*** MATERIAL SHOWN ***

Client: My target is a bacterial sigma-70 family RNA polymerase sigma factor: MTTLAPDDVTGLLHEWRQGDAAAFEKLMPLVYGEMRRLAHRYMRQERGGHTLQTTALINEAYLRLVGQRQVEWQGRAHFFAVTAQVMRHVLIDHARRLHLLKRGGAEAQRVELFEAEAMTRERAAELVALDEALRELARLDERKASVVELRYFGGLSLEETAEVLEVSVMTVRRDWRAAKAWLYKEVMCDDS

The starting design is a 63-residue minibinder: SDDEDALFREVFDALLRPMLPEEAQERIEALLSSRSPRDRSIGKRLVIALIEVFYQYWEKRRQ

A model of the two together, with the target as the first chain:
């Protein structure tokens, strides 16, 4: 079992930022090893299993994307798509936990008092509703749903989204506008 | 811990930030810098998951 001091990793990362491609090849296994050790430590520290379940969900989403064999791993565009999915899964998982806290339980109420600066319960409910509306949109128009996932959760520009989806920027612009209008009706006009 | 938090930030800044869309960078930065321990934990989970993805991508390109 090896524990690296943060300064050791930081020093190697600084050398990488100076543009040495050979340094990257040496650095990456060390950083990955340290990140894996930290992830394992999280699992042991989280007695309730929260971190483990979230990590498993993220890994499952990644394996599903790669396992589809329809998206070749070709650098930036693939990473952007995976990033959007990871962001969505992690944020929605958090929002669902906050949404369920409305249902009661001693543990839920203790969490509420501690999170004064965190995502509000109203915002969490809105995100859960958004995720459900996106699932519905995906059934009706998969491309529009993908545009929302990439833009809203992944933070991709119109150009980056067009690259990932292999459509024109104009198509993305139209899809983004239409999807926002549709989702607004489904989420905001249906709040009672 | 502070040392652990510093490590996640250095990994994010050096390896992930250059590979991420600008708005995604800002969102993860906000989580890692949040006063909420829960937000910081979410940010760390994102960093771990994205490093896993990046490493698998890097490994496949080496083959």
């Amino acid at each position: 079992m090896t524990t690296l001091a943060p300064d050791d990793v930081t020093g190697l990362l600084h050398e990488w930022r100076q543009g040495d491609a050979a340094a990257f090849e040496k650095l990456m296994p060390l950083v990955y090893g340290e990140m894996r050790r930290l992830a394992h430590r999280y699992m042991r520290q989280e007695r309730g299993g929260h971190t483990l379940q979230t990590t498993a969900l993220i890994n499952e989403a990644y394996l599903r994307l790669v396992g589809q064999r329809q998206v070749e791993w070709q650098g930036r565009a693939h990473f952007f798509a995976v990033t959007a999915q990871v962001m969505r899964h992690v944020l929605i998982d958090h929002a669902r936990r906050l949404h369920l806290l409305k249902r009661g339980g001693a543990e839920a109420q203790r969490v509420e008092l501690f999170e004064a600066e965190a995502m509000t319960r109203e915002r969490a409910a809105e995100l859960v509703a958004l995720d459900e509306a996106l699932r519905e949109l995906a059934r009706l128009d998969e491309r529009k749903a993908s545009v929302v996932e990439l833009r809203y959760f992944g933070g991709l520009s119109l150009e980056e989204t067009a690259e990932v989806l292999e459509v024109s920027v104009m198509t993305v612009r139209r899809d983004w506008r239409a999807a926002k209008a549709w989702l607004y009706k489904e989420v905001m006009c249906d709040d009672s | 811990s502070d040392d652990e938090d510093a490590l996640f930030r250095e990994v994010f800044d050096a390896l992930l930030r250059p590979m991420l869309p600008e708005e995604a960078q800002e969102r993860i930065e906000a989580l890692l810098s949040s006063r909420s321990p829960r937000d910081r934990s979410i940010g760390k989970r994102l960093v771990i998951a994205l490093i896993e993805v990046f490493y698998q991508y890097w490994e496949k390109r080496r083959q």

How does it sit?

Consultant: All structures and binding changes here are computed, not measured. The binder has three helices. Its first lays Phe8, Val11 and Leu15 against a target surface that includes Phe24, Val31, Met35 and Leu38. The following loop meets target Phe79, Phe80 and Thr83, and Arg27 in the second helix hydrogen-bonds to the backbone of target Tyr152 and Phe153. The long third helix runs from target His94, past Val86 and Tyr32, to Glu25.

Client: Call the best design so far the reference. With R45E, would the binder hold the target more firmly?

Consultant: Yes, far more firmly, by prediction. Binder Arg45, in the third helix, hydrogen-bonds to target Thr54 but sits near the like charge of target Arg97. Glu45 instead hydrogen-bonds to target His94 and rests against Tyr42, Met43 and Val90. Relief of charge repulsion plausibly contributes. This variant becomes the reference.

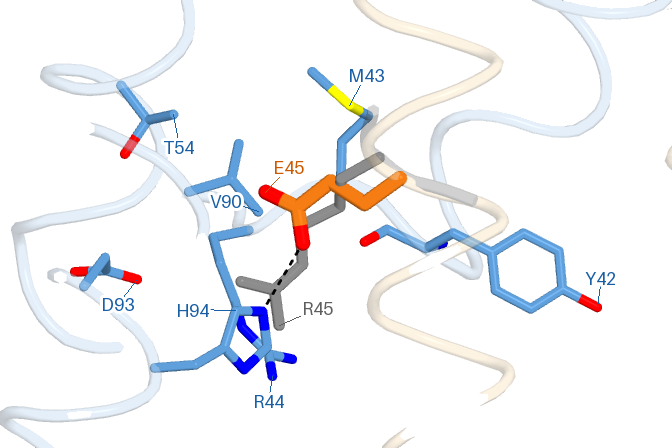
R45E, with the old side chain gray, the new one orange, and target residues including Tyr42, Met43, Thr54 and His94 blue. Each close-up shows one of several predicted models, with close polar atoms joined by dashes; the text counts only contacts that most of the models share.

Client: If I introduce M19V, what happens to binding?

*** End of MATERIAL SHOWN ***

Of the lines above, output exactly those from the line bearing "The starting design" through the line bearing "A model of the", inclusive.

The starting design is a 63-residue minibinder: SDDEDALFREVFDALLRPMLPEEAQERIEALLSSRSPRDRSIGKRLVIALIEVFYQYWEKRRQ

A model of the two together, with the target as the first chain:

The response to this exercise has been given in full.